Любая профессиональная школа вам скажет, что тележурналист – это сценарист, режиссер, монтажер, редактор, стилист, продюсер, телеведущий и много еще чего в одном флаконе. Но ни намека на харизму. Хотя именно она станет главной составляющей для «быть или не быть» лицом экрана. Быть всем, от телеведущей до сценариста, Екатерина Андриянова училась, как говорит сама, «методом самоистязания». А вот яркой харизмой природа наградила ее при рождении. Премия «Тэфи-регион» лишь подтвердила верность выбора.
«Вам это не подойдет»...
– Вы родились не в Челябинске.
– В маленьком городке Колпашево Томской области. Рядом с моей школой было старое здание дома культуры. В войну там работали столичные артисты. Семейство народного артиста СССР Василия Меркурьева попало к нам в эвакуацию. Знаменитый ныне музыковед и киноактер Петр Меркурьев-Мейерхольд (сын дочери Всеволода Мейерхольда и Василия Меркурьева) родился в нашем городе. Мы с ним встретились в Москве во время гастролей оркестра «Малахит». Я делала репортаж и задала ему вопрос: «Что такое провинция для москвичей?» Потому что было такое недоумение – надо же, Елена Образцова поет с провинциальным оркестром! И Меркурьев сказал: «Это чванство московское. Мой дед Мейерхольд из Пензы, а Бунин из Ельца – и что тогда со всем этим делать? А вы знаете, где я родился? Да вы о таком городе даже не слышали! Есть такой городок Колпашево»... Я тихо падаю с микрофоном: «Я... тоже из Колпашево». «Не может быть! Покажите паспорт!» И он эти наши два паспорта показывал музыкальной элите и говорил: «Невероятно! Невероятно! Никто не знает этого города!» А еще в Колпашево родился Виль Липатов. Так что – чем дальше в Сибирь, тем люди талантливее.

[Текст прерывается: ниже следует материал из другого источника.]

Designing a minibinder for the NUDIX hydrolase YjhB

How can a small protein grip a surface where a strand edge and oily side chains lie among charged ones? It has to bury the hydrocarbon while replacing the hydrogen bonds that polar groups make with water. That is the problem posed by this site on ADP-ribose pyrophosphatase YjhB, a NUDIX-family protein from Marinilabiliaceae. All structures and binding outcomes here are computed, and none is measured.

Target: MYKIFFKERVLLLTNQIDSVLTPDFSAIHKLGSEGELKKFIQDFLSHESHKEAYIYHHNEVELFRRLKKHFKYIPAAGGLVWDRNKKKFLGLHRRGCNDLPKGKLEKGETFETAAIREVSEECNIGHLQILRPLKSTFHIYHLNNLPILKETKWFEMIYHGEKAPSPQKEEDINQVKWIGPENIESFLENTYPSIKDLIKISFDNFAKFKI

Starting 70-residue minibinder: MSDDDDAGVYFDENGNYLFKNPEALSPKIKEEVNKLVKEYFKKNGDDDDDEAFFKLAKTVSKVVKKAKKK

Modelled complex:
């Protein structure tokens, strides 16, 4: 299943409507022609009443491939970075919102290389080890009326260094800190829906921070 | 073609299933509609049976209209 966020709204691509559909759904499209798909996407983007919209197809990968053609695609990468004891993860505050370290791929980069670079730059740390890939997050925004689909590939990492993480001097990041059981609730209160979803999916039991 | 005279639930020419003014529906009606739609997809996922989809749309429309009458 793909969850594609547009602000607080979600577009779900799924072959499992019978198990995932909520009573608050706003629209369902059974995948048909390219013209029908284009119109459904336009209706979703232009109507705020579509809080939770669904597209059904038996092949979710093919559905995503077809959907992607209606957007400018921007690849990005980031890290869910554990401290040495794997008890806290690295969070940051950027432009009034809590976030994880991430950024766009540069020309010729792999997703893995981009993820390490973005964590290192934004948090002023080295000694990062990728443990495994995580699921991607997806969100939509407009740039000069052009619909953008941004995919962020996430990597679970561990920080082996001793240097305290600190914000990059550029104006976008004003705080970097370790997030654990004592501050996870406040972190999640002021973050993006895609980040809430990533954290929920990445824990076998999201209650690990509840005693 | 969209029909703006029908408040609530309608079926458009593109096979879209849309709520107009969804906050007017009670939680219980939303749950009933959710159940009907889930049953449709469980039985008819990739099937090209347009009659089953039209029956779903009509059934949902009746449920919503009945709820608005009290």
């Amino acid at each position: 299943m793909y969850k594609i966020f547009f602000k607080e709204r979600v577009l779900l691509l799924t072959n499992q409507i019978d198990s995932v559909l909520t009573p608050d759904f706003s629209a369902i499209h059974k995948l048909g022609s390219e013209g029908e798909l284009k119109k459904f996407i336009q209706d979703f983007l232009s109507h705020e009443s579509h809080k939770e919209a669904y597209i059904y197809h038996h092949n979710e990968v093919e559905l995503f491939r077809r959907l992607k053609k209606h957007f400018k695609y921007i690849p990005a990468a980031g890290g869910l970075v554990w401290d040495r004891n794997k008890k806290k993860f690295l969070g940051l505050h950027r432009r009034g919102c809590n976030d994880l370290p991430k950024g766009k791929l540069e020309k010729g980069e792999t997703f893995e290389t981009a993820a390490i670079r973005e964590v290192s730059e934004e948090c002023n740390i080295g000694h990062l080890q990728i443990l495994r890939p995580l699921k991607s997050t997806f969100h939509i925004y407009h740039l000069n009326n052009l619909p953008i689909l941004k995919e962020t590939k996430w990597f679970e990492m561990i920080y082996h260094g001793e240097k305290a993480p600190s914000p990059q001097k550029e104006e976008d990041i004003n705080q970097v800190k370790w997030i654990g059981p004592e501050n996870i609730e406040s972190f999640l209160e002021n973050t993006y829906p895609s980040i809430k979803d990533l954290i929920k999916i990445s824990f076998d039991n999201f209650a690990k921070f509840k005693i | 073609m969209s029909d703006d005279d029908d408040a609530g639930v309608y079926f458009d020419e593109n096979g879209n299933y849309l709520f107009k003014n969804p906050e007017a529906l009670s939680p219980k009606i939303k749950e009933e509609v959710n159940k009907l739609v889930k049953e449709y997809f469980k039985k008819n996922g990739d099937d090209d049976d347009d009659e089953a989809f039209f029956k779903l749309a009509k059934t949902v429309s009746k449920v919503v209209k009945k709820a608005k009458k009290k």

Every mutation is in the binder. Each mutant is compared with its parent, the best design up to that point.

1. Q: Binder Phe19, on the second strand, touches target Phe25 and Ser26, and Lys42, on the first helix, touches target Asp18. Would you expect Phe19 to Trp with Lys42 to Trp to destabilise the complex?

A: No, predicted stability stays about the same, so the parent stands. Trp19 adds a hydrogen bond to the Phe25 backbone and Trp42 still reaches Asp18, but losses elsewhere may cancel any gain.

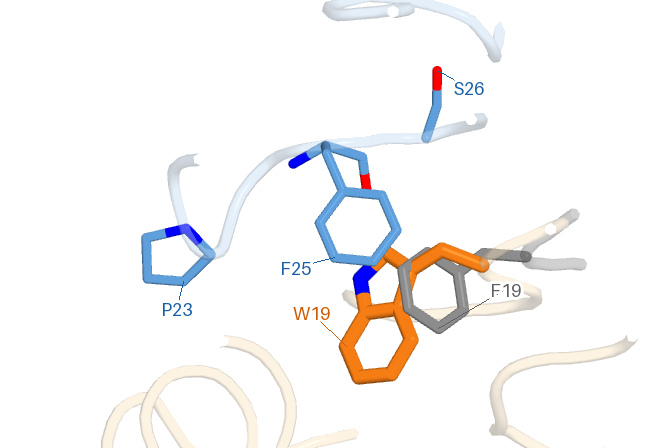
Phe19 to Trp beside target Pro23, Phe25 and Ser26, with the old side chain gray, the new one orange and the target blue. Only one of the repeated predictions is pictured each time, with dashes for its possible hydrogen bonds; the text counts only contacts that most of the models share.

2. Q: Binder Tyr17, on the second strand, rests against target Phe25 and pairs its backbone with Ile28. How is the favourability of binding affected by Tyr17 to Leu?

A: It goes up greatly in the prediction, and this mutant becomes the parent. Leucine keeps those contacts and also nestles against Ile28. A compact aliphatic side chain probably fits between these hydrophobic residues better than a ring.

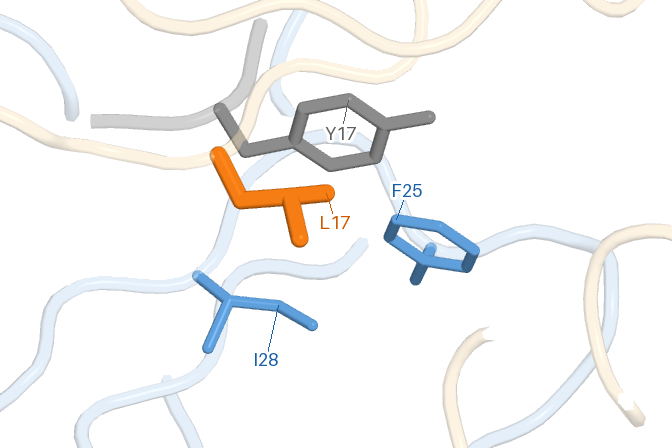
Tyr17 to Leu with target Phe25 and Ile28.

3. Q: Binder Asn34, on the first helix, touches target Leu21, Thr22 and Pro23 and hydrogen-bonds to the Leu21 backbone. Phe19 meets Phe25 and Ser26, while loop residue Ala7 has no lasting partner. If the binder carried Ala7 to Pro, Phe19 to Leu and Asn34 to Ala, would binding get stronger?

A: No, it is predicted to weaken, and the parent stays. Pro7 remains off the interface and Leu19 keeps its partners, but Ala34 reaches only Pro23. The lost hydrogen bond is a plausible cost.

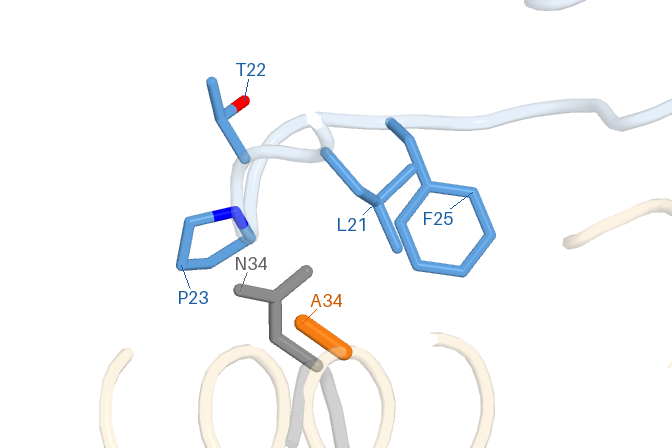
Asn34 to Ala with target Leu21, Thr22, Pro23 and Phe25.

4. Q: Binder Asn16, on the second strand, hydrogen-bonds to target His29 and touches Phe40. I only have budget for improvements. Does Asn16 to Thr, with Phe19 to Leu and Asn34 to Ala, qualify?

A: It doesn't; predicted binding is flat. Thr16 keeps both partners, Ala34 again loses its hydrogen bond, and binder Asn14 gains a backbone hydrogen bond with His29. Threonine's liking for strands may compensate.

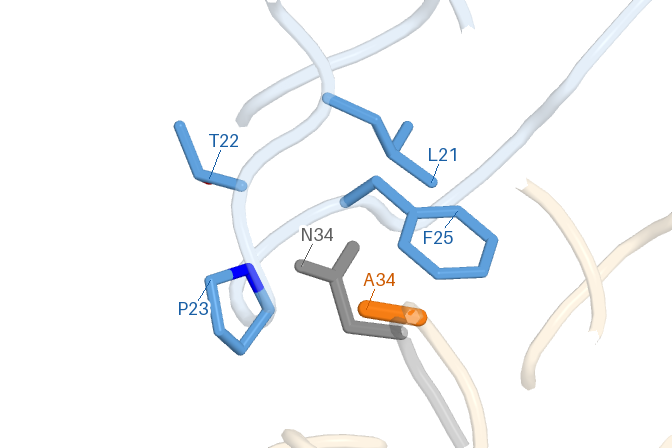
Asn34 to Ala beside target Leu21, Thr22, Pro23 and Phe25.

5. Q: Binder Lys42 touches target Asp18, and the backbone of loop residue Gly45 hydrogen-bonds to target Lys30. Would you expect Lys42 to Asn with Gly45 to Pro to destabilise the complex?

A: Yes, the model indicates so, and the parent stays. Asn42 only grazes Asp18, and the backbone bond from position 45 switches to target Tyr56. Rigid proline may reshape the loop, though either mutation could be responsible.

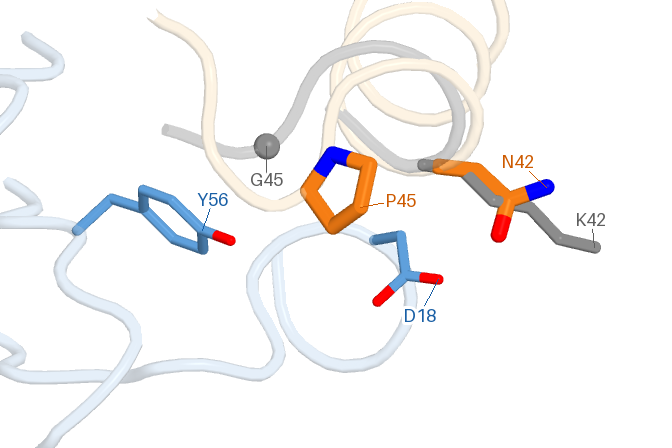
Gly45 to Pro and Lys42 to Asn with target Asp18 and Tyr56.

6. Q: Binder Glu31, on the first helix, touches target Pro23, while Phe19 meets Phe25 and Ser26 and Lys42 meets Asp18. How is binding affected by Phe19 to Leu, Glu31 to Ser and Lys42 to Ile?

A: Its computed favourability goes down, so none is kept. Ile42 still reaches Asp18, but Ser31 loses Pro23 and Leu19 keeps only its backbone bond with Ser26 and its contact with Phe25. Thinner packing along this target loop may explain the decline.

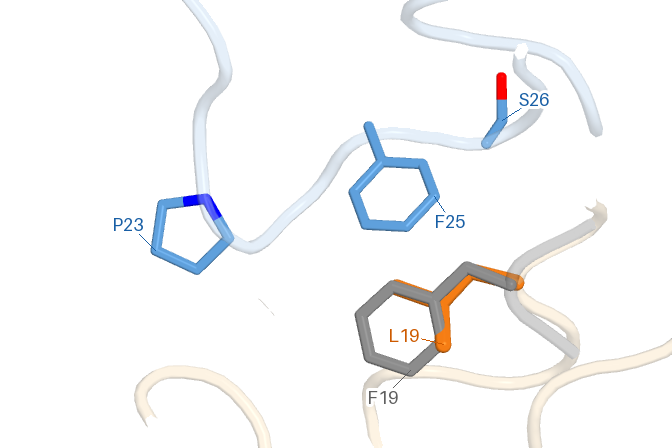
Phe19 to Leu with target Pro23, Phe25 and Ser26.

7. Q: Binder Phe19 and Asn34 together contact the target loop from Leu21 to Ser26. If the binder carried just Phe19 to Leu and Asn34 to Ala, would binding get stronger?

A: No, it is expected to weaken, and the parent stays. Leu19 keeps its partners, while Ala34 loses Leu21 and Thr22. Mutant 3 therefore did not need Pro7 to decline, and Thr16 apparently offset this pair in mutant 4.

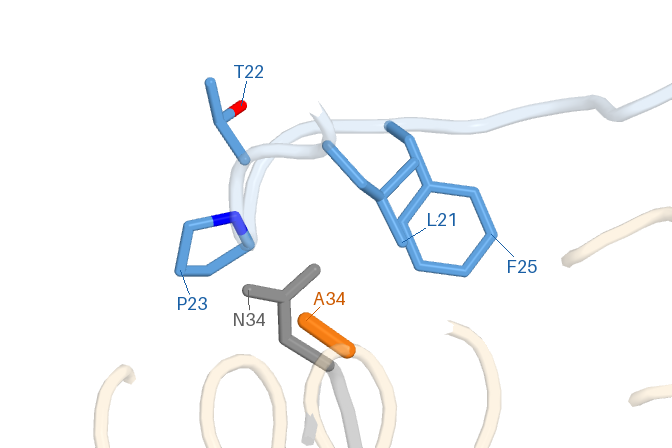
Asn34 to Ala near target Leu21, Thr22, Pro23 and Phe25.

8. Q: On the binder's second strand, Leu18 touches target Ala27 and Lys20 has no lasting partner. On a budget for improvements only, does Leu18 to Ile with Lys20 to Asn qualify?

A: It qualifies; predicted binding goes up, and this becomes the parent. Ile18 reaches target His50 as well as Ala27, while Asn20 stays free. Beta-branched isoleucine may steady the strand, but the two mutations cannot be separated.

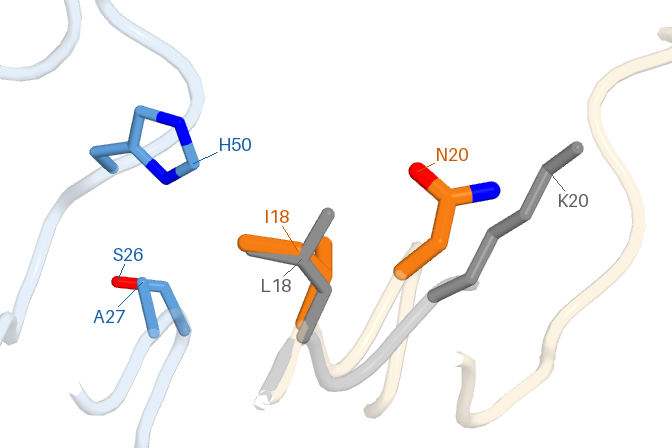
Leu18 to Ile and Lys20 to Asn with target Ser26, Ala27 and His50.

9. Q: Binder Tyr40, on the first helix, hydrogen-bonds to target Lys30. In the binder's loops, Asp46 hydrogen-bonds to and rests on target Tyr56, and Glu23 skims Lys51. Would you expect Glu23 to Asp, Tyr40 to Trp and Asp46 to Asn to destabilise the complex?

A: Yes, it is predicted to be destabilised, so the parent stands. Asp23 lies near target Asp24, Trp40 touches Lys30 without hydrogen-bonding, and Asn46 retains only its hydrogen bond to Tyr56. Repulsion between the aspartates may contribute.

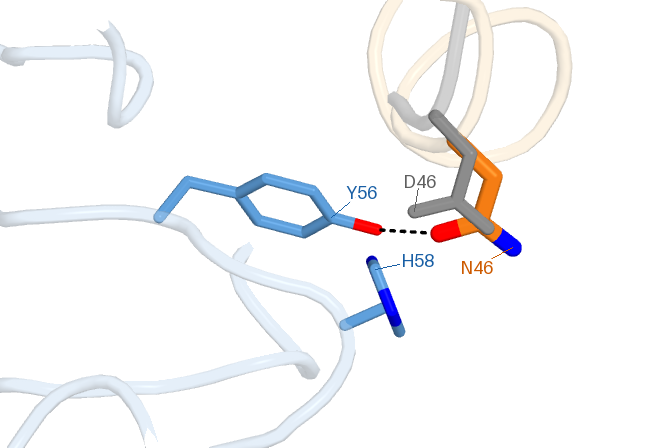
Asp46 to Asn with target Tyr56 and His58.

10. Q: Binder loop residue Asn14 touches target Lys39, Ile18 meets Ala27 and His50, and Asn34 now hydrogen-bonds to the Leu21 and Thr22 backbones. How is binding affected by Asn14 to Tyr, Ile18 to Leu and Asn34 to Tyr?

– Когда покинули родной город?
– Окончила школу и поехала в Новосибирск. Мало кто из молодежи оставался дома. Тогда поступать в вузы было довольно просто – никаких коммерческих факультетов. Весь наш класс уехал в Томск, а я больше любила Новосибирск. Моя самостоятельная жизнь началась в этом замечательном городе, я прожила там до 30 лет.
– Что же привело на Урал из любимого Новосибирска?
– Мой первый муж получил приглашение работать в челябинском драмтеатре, а меня взял Валерий Вольховский завлитом в кукольный. Была вакансия, и я прошла творческий конкурс (требовалось разобрать пьесу). Так как в Новосибирске я работала с самой различной литературой, у меня это неплохо получилось.
– Но втайне всегда хотели быть тележурналистом?
– Наша жизнь, наверное, где-то просчитана. Для чего родился человек, он в том рано или поздно проявится. В Новосибирске я работала в Фонде раритетов, а по совместительству – диктором на телевидении. Предполагалось, что стану ведущей программы в молодежной редакции, но проект не состоялся.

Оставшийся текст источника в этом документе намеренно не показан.